Interconnection layers (ICLs) for polymer tandem solar cells reported so far are limited in materials’ choice and layer structure, because of a requirement that the ICLs must prevent the penetration of solvents used for the top cells. In this research, it is demonstrated that depositing the active layer of the top subcell using a dry thin-film transfer technique allows for incorporation of an ICL composed of vacuum deposited materials in a polymer tandem cell, providing a large degree of freedom in ICL design. Specifically, a polymer tandem solar cell was fabricated using an ICL composed of bathocuproine:silver/silver islands/1,4,5,8,9,11-hexaazatriphenylene hexacarbonitrile (BCP:Ag/Ag islands/HAT-CN), where the thicknesses of the BCP:Ag and Ag island layers are precisely controlled at the nanoscale to facilitate the transport of electrons generated in the bottom subcell and to ensure their efficient recombination with holes generated in the top subcell.

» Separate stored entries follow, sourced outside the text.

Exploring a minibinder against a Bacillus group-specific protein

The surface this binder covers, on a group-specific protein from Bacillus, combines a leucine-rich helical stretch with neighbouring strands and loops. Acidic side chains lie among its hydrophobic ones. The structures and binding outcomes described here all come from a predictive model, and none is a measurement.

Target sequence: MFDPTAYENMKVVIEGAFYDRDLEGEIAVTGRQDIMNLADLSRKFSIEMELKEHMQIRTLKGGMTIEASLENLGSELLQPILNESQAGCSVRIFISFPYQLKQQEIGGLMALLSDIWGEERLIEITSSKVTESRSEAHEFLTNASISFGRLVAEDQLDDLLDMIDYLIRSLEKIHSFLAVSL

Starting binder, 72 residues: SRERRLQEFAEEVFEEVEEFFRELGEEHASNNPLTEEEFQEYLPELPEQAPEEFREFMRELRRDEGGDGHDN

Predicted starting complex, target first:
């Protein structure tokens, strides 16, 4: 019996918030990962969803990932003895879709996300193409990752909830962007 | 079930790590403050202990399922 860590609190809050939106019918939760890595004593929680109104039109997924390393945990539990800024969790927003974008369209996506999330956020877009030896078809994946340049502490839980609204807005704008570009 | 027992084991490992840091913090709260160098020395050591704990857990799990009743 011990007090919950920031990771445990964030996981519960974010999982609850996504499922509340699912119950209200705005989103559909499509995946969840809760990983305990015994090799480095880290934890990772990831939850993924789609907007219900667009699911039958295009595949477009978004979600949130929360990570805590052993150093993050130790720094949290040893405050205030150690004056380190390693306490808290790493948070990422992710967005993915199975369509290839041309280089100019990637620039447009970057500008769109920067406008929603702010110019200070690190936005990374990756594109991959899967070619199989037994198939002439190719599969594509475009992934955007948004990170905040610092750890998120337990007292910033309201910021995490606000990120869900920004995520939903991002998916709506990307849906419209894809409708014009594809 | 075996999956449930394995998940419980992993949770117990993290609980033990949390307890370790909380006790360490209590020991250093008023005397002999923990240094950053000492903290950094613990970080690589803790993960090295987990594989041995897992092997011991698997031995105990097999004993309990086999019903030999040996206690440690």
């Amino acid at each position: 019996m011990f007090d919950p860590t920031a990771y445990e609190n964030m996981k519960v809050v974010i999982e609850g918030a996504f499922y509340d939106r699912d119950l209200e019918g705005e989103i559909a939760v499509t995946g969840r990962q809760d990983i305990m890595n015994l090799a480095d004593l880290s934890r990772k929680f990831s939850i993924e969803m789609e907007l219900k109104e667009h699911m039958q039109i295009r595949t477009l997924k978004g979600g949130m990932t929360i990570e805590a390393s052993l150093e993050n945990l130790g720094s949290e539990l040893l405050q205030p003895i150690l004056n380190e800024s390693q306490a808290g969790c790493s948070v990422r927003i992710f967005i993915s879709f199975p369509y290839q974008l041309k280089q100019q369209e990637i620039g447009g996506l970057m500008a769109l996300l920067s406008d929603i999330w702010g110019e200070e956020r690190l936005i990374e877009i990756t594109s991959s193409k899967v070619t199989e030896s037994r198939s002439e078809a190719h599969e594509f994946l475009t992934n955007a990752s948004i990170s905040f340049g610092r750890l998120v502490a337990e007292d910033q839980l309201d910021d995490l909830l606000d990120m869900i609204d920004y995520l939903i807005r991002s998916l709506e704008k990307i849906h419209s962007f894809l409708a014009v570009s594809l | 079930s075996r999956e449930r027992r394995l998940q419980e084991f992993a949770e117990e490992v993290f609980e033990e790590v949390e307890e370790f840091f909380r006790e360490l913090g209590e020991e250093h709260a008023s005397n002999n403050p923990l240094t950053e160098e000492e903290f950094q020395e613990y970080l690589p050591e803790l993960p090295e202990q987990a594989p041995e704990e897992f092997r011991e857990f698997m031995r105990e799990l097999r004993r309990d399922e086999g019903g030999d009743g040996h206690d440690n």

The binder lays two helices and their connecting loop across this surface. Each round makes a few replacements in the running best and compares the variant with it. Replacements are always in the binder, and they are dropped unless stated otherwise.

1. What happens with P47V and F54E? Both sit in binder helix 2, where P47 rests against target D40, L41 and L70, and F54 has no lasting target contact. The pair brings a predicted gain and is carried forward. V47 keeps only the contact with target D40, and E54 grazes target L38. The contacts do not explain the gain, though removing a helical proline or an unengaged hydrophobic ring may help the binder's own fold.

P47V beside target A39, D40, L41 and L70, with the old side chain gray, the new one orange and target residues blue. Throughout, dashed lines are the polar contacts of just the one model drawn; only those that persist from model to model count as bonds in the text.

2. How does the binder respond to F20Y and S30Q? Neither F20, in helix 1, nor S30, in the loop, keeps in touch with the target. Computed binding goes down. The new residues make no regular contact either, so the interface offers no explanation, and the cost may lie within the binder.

Consequently, the tandem device featuring the optimized ICL, whose active layers are composed of poly(3-hexylthiophene):[6,6]-phenyl-C₆₁-butyric acid methyl ester (P3HT:PC₆₁BM) and poly[2,6-(4,4-bis-(2-ethylhexyl)-4H-cyclopenta[2,1-b;3,4-b′]dithiophene)-alt-4,7-(2,1,3-benzothiadiazole)]:[6,6]-phenyl-C₇₁-butyric acid methyl ester (PCPDTBT:PC₇₁BM), exhibits an open-circuit voltage of 1.20 V, which is equal to the sum of the open-circuit voltages of the two subcells, with a fill factor (FF) of 0.60 almost identical to the FFs of the subcells.